The "recommended" standards would be established by the Commissioner of Conservation by September 1, 1998. In determining those standards, the commissioner would consult with guides such as those prepared by the U.S. Department of Agriculture's Forest Service. Under the proposed statute, landowners who fail to comply with the recommended standards will be subject to fines, penalties, and their land will no longer be eligible for the program.

It should also be noted that for those enrolled in the Tree Growth Program in 1989, the deadline for filing a management plan is but two years off, in 1999. The plan can be prepared by a licensed forester, or, as a result of changes in the law in 1995, by the owner and then reviewed and certified by a licensed professional forester. As noted, the plan need not be submitted to the municipality.
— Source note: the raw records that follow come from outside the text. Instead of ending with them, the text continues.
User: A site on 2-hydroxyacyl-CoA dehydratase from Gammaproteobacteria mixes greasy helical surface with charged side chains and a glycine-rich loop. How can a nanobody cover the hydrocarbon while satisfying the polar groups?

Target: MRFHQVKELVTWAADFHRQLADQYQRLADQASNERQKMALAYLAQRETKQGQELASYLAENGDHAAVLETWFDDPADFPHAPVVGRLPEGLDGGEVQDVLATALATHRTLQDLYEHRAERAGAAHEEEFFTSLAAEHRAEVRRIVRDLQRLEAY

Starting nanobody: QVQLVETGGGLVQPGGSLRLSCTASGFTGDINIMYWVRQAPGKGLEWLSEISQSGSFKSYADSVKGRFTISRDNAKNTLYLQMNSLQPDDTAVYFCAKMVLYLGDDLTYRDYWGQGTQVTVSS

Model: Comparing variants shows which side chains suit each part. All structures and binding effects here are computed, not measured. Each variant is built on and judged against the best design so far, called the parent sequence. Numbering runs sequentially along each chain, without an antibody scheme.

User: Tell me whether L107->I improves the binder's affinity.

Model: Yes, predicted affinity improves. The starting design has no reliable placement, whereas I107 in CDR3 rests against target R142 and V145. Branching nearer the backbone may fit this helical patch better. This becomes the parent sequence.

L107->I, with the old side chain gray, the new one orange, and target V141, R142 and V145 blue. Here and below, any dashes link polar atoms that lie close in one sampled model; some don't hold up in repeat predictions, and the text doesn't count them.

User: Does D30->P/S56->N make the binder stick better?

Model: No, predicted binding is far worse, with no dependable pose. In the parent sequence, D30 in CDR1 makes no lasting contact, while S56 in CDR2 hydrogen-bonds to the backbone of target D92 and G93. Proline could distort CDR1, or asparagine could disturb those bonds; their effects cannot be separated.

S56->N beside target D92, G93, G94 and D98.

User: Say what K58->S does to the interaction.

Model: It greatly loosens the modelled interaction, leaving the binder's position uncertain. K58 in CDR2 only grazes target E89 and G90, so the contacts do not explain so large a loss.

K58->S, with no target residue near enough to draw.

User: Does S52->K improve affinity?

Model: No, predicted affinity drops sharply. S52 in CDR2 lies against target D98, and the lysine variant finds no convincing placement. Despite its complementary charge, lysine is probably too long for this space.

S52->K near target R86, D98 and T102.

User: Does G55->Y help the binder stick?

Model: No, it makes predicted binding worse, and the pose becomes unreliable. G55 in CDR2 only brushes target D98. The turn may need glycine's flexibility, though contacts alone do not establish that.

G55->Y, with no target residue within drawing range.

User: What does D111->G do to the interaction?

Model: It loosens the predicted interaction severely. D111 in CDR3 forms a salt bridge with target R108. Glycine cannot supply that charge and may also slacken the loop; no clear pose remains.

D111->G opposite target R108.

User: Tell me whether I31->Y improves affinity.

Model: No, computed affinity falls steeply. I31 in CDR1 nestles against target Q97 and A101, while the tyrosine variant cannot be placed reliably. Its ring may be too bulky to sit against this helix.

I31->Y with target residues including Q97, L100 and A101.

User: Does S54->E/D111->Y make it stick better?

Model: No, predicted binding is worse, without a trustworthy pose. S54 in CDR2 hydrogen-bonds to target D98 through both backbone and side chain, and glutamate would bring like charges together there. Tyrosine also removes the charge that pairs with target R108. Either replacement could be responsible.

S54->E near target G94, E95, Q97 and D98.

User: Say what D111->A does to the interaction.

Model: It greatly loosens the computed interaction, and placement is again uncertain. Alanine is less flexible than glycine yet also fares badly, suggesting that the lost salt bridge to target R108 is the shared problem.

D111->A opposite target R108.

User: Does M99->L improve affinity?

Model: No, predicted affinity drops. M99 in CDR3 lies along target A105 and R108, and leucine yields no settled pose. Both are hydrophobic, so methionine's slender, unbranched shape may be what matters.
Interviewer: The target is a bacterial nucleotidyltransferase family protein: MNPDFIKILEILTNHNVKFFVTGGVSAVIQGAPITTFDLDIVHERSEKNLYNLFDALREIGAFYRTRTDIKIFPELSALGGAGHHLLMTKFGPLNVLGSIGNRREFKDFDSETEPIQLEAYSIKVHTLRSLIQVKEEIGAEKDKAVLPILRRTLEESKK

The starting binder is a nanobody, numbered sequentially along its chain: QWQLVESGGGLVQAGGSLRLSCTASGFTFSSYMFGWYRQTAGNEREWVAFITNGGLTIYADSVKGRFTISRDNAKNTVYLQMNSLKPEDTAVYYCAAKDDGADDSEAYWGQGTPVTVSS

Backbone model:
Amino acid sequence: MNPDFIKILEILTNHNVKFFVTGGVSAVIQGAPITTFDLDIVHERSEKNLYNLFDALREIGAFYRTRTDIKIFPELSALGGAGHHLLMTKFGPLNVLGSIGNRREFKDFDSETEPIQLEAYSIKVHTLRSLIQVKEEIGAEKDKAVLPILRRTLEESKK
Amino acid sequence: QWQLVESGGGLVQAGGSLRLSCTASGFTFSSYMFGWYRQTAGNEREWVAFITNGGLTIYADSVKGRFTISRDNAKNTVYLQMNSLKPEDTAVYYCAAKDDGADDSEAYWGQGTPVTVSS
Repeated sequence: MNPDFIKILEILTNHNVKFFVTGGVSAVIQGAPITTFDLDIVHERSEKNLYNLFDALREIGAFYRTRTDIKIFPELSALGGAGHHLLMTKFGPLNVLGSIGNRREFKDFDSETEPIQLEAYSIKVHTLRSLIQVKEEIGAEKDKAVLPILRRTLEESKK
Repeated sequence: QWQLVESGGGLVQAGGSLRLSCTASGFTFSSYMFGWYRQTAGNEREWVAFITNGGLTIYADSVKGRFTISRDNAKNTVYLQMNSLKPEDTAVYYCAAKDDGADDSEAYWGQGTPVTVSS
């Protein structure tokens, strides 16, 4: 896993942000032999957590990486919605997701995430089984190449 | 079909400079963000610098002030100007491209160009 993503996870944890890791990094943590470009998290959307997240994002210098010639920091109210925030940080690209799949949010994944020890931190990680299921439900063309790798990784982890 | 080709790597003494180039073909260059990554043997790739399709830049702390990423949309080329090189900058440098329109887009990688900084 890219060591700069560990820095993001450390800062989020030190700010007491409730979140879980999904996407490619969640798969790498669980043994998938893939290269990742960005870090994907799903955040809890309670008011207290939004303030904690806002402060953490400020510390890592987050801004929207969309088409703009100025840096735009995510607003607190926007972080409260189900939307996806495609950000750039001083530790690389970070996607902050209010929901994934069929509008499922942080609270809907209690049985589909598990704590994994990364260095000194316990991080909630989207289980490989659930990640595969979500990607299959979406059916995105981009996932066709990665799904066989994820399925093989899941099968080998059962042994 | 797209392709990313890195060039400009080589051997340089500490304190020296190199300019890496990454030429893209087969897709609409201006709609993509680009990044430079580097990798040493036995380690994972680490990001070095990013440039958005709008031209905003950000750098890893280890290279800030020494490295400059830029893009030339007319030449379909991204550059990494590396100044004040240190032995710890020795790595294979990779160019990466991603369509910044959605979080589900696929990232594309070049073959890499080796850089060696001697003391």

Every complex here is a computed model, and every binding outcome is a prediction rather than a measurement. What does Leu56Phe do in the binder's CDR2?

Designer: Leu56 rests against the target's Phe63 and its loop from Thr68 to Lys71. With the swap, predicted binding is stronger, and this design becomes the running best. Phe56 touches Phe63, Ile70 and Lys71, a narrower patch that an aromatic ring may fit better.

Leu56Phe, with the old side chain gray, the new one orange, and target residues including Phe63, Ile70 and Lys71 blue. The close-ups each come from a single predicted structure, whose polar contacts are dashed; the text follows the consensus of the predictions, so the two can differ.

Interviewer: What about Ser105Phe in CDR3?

It is not clear whose responsibility, if it is anyone’s, to see to it that the plans are enforced on a yearly basis. While the forester who prepared the plan is required by law to swear every 10 years that the plan is being followed, much can happen in a space of 10 years.

Last but not least, it should also be noted that funds are available to help landowners pay for such plans. Once every 10 years an individual with a parcel of forest land greater than 10 acres is entitled to a tax credit up to $200 to pay for having a forest management and harvest plan developed. For further information, contact the Maine Forest Service at 289-2791.

How Much Municipal Land Is In Tree Growth? (sidebar)

At last count 3.65 million acres of the 10.4 million acres that comprise the organized territories (cities, towns and plantations) were enrolled in the Tree Growth Program. That translates roughly into 35 percent of the organized territories.

Critics of Maine’s Tree Growth Program say in its original conception, the program was not envisioned as a program for small property owners, but rather as an incentive to paper companies with large holdings in the unorganized territories. Whether it was envisioned or not, under the current law, as noted above, anyone with 10 acres or more of forest land can enroll in the Tree Growth Program.

Latest figures, based on 1993 enrollment provided by the Maine Forest Service, indicate that the majority (11,482) of the 11,775 landowners enrolled in the Tree Growth Program in the organized territories have holdings classified by the Forest Service as "small" (no more than 1,000 acres). Only 95 landowners enrolled in the program have holdings classified as "large (more than 5,000 acres).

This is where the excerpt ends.